[TASK STATEMENT] Find the lines in the records that carry the word "Amino". Copy each one.
**** DATA SUPPLIED
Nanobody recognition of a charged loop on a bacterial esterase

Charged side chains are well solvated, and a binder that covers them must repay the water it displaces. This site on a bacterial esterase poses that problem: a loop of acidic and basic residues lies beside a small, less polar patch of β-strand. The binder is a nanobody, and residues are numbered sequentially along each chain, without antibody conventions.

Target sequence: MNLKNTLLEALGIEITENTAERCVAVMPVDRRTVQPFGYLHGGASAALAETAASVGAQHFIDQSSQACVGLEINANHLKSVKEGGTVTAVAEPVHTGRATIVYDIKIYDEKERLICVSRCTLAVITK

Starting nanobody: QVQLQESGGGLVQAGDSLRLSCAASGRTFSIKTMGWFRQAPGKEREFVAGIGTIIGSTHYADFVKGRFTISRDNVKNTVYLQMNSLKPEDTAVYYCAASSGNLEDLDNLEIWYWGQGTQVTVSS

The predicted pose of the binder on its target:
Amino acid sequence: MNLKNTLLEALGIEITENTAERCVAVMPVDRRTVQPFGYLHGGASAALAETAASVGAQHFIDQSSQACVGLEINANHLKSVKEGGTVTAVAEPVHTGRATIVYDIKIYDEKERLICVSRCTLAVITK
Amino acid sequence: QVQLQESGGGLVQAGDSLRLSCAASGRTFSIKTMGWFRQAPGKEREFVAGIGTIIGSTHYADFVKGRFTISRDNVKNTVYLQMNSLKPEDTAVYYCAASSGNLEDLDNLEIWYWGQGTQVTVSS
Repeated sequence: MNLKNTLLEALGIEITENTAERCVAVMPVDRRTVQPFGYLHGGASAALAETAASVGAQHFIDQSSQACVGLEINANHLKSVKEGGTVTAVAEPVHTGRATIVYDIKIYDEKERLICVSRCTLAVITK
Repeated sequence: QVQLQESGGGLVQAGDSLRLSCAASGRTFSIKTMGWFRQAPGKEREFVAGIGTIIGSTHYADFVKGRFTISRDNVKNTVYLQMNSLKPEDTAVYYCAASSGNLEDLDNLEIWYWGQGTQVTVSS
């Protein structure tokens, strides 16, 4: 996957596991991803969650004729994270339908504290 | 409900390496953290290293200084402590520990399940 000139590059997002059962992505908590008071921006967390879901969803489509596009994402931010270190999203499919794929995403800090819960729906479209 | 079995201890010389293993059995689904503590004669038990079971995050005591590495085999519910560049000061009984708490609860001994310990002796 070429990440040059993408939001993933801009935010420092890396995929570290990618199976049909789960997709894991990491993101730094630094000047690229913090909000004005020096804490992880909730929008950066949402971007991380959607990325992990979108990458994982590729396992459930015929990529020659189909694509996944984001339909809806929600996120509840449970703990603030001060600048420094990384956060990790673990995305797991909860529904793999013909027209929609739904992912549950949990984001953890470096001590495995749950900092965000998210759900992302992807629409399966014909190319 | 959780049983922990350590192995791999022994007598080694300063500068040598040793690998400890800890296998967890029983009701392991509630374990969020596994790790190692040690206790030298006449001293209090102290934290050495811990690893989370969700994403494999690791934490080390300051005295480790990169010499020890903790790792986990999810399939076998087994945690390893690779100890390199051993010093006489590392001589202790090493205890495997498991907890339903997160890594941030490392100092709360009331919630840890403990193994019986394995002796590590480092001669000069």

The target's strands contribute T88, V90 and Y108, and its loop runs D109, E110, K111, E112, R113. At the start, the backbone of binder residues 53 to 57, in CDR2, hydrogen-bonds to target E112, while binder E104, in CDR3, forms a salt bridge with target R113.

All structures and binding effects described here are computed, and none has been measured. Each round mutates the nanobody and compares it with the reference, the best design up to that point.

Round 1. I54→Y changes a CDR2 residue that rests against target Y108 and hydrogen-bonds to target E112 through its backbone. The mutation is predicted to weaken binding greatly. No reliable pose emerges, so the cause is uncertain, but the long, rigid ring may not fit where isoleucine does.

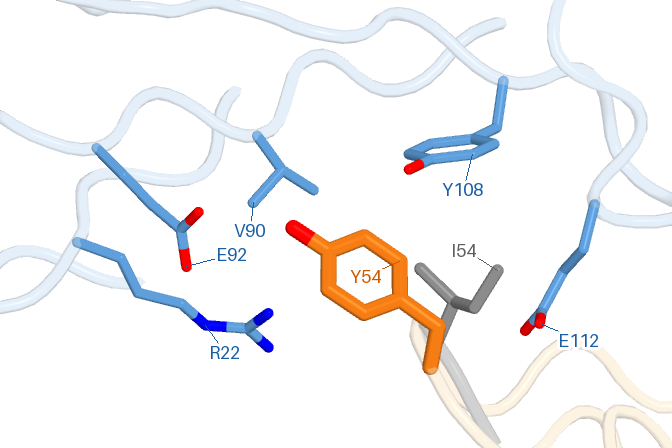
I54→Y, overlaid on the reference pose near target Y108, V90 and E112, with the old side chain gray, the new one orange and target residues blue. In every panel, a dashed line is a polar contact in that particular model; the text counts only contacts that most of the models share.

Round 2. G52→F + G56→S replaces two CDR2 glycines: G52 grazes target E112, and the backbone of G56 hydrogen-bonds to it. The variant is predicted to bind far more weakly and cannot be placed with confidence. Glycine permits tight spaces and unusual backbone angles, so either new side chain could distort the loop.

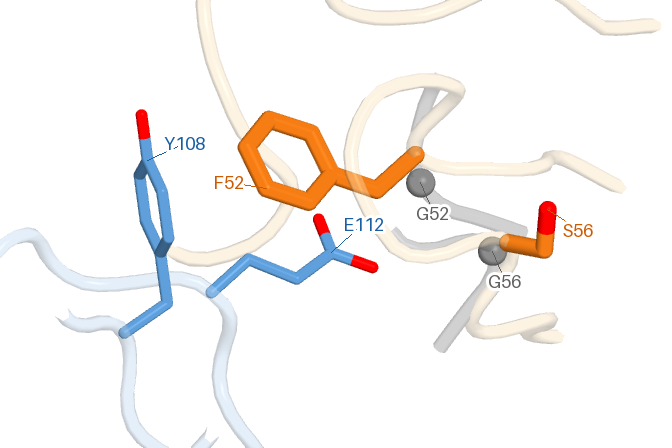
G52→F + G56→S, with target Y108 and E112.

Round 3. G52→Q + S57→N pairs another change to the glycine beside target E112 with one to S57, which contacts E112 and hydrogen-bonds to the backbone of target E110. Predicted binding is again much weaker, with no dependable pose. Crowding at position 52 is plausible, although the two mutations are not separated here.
********
[ANSWER TO THIS PROBLEM]
Amino acid sequence: MNLKNTLLEALGIEITENTAERCVAVMPVDRRTVQPFGYLHGGASAALAETAASVGAQHFIDQSSQACVGLEINANHLKSVKEGGTVTAVAEPVHTGRATIVYDIKIYDEKERLICVSRCTLAVITK
Amino acid sequence: QVQLQESGGGLVQAGDSLRLSCAASGRTFSIKTMGWFRQAPGKEREFVAGIGTIIGSTHYADFVKGRFTISRDNVKNTVYLQMNSLKPEDTAVYYCAASSGNLEDLDNLEIWYWGQGTQVTVSS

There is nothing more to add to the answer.